I have been with my partner for about a year now and I can't show or find any emotions. I do love him, but now I'm starting to wonder if it's just my head playing games with me. I have always struggled with anxiety and recently it's starting to effect me more than ever. I have been diagnosed with depression and anxiety in the past, however every time I try to talk to my partner he doesn't show any interest in listening to me. There is a lot of trust issues between us, even though I have never done anything to betray his trust. I feel like there is nothing there on the outside or the inside, but it's something I can't exspain I want to stay with him for the rest of my life. In my past relationship I had a lot of trust issues my self instead of the other way round, but now it is the opposite way round. Is it because of anxiety or depression? Is it because I have betrayed and been cheated on in the past? Or is it something way of this line? Please can I have some advice. Thank you
Responses (2)
Ok, so you don't know how to act and he doesn't trust you.
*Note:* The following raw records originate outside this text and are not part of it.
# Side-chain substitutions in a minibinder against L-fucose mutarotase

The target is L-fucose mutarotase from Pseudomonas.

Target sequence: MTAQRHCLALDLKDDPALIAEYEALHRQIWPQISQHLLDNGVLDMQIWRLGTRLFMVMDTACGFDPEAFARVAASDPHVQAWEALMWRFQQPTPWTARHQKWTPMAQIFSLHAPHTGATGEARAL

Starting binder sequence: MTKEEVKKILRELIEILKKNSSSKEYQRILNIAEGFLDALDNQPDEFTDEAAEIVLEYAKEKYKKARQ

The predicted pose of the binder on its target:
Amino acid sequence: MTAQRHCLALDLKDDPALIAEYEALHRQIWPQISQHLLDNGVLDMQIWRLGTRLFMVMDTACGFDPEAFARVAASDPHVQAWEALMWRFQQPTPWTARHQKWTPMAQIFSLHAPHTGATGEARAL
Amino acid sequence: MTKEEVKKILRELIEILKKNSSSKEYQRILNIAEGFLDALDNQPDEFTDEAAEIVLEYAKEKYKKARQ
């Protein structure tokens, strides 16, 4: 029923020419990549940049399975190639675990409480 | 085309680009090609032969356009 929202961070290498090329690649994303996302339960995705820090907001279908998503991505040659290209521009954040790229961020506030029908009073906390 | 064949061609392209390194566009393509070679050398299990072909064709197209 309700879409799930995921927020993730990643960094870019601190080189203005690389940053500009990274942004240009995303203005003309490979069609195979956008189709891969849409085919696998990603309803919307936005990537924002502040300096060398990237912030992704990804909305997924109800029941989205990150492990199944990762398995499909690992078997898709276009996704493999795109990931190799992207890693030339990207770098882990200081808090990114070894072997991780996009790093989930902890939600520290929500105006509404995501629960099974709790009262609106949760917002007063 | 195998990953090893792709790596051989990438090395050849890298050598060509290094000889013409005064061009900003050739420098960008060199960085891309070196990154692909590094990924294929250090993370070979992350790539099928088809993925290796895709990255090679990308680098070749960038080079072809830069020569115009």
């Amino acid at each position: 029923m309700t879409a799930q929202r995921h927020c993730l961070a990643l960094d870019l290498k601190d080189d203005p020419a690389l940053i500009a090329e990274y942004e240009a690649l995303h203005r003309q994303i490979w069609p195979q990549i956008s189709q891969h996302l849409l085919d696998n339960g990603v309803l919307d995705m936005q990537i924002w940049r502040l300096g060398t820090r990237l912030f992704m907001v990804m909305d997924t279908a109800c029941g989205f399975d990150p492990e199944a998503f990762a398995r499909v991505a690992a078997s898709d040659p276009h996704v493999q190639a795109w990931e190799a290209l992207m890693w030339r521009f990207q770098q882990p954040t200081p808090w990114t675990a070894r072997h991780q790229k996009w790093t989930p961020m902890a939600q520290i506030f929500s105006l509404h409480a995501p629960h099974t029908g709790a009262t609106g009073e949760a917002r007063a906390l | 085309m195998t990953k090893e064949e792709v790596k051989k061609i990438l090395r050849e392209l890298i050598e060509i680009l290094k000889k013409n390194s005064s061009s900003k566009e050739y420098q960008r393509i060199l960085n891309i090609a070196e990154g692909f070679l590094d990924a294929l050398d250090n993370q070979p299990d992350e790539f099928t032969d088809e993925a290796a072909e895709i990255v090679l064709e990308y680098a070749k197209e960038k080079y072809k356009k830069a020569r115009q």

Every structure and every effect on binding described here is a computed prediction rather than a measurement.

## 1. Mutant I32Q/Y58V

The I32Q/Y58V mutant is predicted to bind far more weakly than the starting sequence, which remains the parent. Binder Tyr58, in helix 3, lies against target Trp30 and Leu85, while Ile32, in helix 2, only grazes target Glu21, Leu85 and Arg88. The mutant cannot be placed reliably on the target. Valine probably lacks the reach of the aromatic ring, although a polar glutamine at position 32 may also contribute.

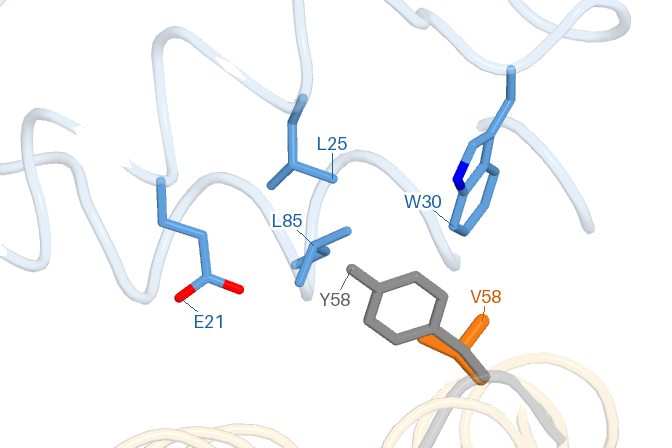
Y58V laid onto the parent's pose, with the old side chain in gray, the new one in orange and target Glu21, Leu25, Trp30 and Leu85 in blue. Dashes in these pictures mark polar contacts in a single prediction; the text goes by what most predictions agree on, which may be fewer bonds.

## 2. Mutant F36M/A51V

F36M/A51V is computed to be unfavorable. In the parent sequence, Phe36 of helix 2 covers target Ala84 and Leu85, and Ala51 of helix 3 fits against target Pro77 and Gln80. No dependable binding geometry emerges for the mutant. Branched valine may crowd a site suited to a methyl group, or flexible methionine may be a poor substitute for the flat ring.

You both should dump each other.
The first line of defense against depression and anxiety is B vitamins. Get nutritional yeast powder and/or B-100 pills. Vitamin B2 is a water soluble dye that turns urine bright yellow. When the color fades, it's time for another dose. Read some books about nutrition so you know how to eat right.
Love is not an emotion. IMO love is when you are aware of a need and you take care of it. Everybody else seems to insist that it has to involve getting stupid. So that is your choice: get stupid or take care of needs.
If you want to make a relationship, you have to do some relating, and that takes two people. A relationship by yourself is like one hand clapping. All relationships begin by talking. I mean you and he talking together, not you talking to strangers on the internet. Warning: a lot of people can not stand talking about a relationship. They prefer to be stupid. Again,that is a choice you have to make, to continue with such a person or find another who wants to take care of needs.
Third, you have to know what needs are. There are five:
1. Air
2. Water
3. Food
4. Shelter/clothing
5. Companionship (talking)
Throughout history, men have traditionally brought food to their women and the women have cooked it. Modern women don't like that idea, and that is why modern women can't stay married.
Bottom line: you need to learn a few things so you don't have to invent everything you do.
I admit, I didn't read everything the other poster said, he lost me at dump each other. I'm like you. I have a really hard time trusting ANYONE so I have a hard time showing emotion. That is just who I am. Luckily, my husband has always been understanding. For someone like you and me, when we've been so badly betrayed and broken, it might be something that we never get back. I've been in therapy for it and I've gotten better. It has nothing to do with your partner and everything to do with you. You have to be confident enough in yourself first. There are so many Podcasts or online sites or books for you. You'll find that when you're more confident in the relationship, you'll be more affectionate. Force yourself to put your hand on his arm when you're just sitting next to him in the car or on the couch once in a while and next thing you know, it will become more natural for you. You're afraid that being affectionate means you're vulnerable and open to being hurt. But truthfully, being hurt isn't the worst thing in the world. Once I started to understand that I started to get better. Learn to value yourself more, that helped me too. This is tied to the confidence. You might think you're confident, I thought I was, but as I started learning - if I was - I would/could be more affectionate. Once I had kids, I started to understand these things better. You will too. Good luck to you!